AESOP/ACSP該研討會為最大型的規畫聯合研討會之一,主要目的為促進歐美各國規劃學術界的交流,但也是所謂的「年度大拜拜」,大量又密集的論文發表對聽者來說其實難以消化,但卻聚集了世界各地的規劃學者,利用休息茶飲時間與都悠閒的水岸草皮空間討論研究領域與計畫,這才是這類龐大年度研討會可以創造出的機會與交流目的。
研討會共分有16個主軸,分別包括:(1)規劃理論與實踐;(2)性別、多元與正義的規劃;(3)環境、能源與氣候變遷;(4)非常時期之住宅、再生與社區發展;(5)交通設施規劃;(6)治理、機構與公民倡議;(7)土地利用政策與規劃;(8)規劃教育與創新;(9)都市環境的設計歷史;(10)跨國、跨區域的國際規劃合作;(11)數位領域的空間規劃與分析方法;(12)城市轉型、成長與萎縮規劃;(13)經濟繁榮與蕭條下之城市與區域規劃;(14)風險規劃—健康、安全、保險;(15)規劃法律、法規與爭議;(16)農村與景觀規劃。
聆聽與發表論文
雖然論文內容琳瑯滿目,但本次研討會是有個主題--「韌性(resilient)」,在開場演講中,一位講者說resilient一詞是從生物學演化而來,發人省思。

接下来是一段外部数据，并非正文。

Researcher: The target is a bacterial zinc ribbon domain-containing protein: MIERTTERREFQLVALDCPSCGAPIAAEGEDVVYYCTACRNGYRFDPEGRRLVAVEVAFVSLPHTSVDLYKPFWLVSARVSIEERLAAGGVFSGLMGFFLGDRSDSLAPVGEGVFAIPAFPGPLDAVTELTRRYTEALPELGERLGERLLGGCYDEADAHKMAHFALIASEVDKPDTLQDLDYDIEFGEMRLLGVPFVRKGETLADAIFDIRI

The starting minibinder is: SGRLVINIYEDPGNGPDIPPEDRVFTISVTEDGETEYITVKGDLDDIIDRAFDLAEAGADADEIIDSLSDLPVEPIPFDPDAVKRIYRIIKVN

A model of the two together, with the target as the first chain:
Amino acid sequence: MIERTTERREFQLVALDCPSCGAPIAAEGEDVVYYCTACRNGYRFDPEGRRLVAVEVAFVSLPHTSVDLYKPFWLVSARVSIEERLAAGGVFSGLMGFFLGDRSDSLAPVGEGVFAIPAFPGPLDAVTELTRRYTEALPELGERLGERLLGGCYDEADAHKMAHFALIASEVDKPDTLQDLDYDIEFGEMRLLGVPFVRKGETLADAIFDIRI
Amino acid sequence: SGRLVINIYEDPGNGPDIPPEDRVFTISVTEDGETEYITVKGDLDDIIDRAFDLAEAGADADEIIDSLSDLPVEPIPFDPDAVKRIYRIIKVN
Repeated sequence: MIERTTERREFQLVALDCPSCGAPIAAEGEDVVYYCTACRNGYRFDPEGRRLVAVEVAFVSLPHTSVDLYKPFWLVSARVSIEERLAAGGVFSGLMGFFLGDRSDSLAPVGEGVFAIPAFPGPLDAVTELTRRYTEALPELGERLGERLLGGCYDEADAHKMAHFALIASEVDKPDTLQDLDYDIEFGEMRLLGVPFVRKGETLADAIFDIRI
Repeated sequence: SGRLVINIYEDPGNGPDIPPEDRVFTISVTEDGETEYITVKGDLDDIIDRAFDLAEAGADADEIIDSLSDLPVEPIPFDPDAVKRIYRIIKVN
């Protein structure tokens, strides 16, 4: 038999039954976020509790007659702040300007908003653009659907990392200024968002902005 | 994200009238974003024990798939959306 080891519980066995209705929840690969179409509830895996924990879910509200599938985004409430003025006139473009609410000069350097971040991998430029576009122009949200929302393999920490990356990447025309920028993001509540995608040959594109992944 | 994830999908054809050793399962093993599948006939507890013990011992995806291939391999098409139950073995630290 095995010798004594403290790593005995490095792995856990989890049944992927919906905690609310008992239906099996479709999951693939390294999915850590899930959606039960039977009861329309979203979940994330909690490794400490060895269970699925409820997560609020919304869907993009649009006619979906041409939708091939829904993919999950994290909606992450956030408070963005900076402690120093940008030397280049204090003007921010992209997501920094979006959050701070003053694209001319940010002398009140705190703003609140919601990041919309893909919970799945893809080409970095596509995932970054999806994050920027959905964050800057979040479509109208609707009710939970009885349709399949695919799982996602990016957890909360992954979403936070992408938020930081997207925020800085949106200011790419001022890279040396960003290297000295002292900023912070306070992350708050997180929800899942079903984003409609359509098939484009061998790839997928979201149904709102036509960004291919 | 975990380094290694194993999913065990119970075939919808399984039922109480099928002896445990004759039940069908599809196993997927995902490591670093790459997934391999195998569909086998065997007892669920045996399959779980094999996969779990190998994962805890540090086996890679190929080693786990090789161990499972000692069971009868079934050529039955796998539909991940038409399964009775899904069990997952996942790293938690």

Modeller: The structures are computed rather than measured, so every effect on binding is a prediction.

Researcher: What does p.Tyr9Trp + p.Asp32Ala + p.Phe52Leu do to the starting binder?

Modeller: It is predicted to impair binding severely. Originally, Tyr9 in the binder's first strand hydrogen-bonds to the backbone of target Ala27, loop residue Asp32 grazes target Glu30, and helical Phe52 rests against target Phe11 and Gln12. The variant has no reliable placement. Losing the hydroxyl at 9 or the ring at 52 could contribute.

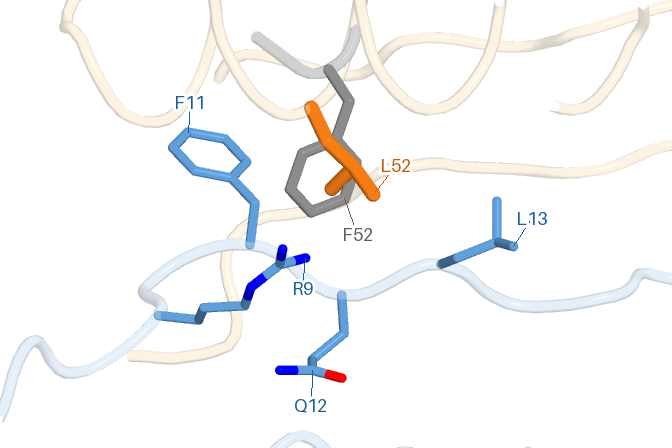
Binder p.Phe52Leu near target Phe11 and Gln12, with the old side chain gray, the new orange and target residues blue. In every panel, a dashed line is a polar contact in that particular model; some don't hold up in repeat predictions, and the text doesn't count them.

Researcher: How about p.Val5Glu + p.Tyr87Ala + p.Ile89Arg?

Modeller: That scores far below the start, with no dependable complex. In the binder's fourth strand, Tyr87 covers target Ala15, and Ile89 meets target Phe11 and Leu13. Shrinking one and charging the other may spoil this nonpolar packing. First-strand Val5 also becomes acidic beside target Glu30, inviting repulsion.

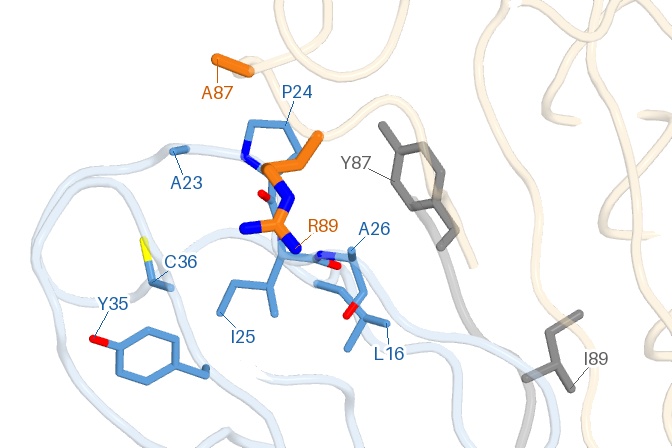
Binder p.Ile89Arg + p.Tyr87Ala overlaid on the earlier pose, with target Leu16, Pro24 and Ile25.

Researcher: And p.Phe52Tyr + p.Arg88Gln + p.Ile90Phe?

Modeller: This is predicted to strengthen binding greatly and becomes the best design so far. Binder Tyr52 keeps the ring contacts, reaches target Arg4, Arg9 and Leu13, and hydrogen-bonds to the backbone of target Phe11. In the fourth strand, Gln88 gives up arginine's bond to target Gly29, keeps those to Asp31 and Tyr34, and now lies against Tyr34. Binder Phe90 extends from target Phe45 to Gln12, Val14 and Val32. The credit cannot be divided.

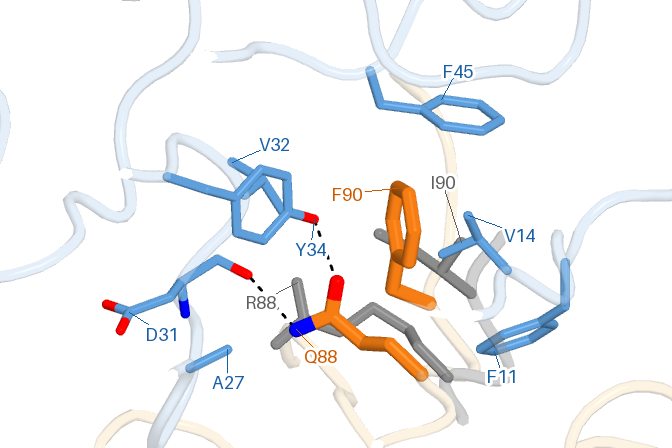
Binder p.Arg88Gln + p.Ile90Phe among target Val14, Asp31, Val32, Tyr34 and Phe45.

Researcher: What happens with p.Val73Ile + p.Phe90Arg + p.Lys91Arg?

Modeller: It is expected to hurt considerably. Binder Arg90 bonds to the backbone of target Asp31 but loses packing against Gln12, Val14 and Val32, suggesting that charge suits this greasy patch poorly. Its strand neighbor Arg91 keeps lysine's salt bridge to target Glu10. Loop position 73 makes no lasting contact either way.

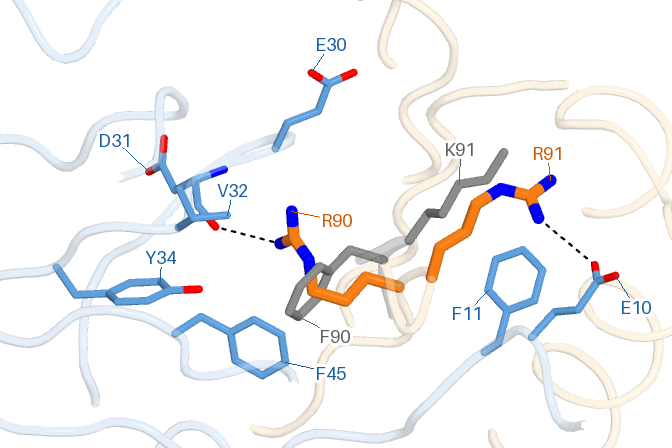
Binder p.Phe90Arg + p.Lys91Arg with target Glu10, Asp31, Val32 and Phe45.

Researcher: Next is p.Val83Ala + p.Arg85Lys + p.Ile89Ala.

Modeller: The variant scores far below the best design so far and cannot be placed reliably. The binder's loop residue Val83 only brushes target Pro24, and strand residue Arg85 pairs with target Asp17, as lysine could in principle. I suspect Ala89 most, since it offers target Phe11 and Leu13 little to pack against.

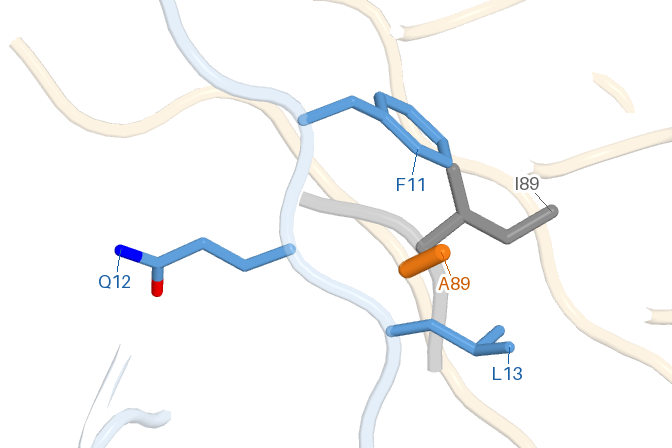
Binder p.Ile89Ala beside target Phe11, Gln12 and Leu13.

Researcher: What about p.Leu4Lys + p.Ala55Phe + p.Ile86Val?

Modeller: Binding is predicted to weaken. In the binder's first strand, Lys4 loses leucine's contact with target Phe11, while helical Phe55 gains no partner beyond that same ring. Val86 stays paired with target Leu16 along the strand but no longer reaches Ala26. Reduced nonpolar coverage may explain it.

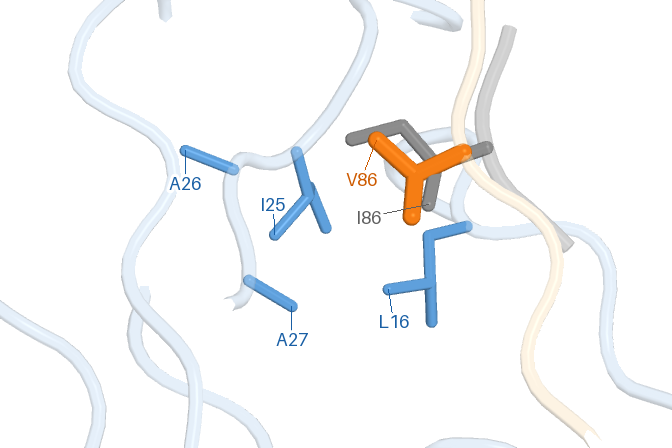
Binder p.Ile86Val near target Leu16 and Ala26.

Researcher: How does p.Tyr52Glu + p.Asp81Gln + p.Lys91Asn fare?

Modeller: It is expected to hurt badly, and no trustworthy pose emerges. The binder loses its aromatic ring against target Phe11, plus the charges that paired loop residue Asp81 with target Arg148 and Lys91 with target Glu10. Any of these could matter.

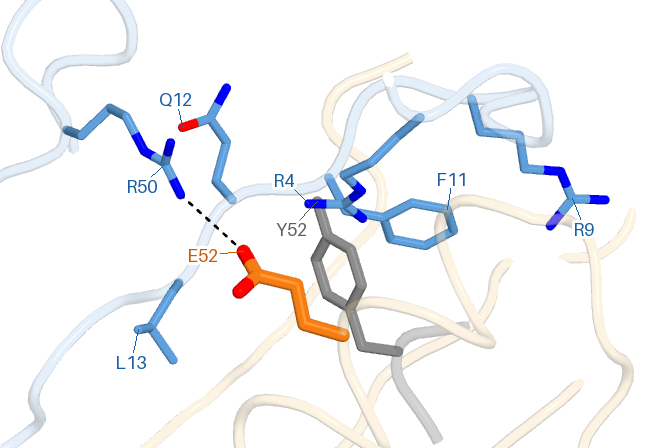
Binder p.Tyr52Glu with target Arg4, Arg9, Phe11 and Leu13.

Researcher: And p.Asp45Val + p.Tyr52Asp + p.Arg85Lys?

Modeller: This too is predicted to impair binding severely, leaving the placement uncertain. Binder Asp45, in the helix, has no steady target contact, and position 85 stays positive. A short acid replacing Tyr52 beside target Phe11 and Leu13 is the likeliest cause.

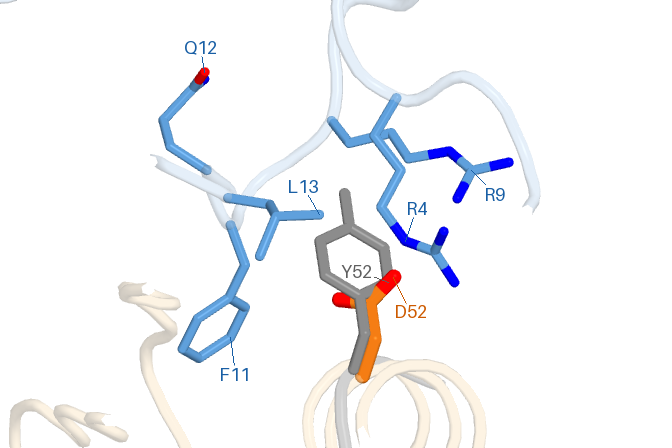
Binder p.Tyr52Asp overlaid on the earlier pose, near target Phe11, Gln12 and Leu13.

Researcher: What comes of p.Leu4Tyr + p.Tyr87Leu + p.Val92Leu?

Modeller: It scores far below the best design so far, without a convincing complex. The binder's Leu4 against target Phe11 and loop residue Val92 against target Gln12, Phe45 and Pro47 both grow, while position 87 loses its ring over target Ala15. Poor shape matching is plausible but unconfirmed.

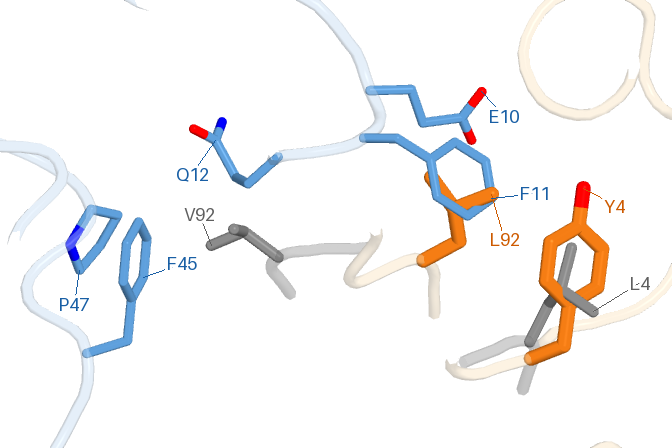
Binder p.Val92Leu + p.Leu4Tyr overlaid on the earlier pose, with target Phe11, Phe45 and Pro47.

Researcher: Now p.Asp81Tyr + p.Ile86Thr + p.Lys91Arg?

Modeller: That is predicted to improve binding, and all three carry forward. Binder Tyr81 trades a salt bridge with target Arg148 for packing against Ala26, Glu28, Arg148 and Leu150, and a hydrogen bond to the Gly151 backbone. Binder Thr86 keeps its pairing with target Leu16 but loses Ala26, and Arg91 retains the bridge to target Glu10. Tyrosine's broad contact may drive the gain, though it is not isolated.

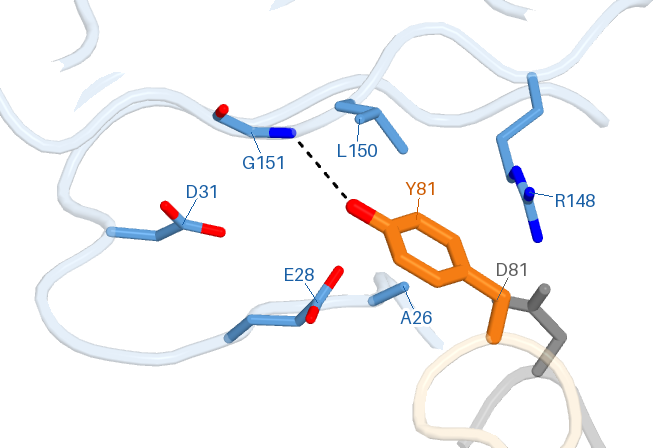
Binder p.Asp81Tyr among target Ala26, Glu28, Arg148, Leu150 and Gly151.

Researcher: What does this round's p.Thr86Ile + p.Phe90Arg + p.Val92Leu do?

7月16日發表研究論文「Constructing Ontology for Planning Knowledge Management System」,由林峰田老師親自發表,本體論(ontology)主題被歸類在Track 11: Spatial and Planning Analysis Methods in a Digital World,主題為Planning Support System。同場還有其他四論文發表,大都探討在科技工具發達之下,規劃者可以扮演的角色或是可採用的新方法,包括手機、G-ICT、CT工具和社群網路的影響。我們的論文Planning Domain Ontology是從特殊的角度切入看待規劃,透過釐清規劃知識的本質結構理解理論之間的溝通,而非探討知識本身的對錯或效用,此論文引起許多聽者的發問與回應。
另外也聆聽了別人的論文,可觀察歐美各國規劃領域當前所關心的課題以及各方學者共同困惑的疑問,最明顯的是在全球經濟不景氣同時又面臨全球暖化等環境議題的情況下,各國政府與學界皆置身於「人民權利」與「公共利益」的辯論,當地方意識逐漸抬頭與規劃專業所學無法密切結合時,規劃教育該如何因應?在永續議題倡導之下「公共利益」是否需要再定義?此時專業者的反思為何?這與台灣當前政府所面臨得諸多困境相仿,值得深思。
研討會導覽行程
7月17日下午是大會安排的導覽行程,共有19個行程供與會的人選擇,我選的是「綠色公共設施」,地點位在都柏林西北邊接近機場與海邊的一個公園—柯林父親公園(Father Collins Park),2009年建成開放後獲得多個綠色設計獎項,園內包括風力渦輪機設備、生態濕地、娛樂基礎設施等,號稱是個「永續公園」,附近兩個社區是最大受益者,然而同時存在一個因設計糟糕而居民遷出的廢棄社區,當地規劃團隊正在進行一個整體規劃,如何透過設計使這個區域具有完善的生活機能,包括把車站、商場、穆斯林清真寺等公共建設串聯,提升生活品質增加人口移入的吸引力。
反思
從大會的16個主軸又琳瑯滿目的主題,可知規劃本來就是個包山包海的領域,所以很容易學雜而不廣、學廣而不通、學通而不精,學雜而不廣是為無學,學廣而不通是為無知,學通而不精是為無用。學的東西很雜亂但是範疇並不廣,或是學的人本身沒有意識到範疇的問題,那等於沒有學習;學的東西範疇很廣,但沒有透過自己的理解去消化這些東西,只是道聽塗說,則即使擁有知識卻跟無知沒有兩樣;對於學的東西都能夠瞭解,但卻沒有一項是自己專精的,那麼學習本身是沒有用的。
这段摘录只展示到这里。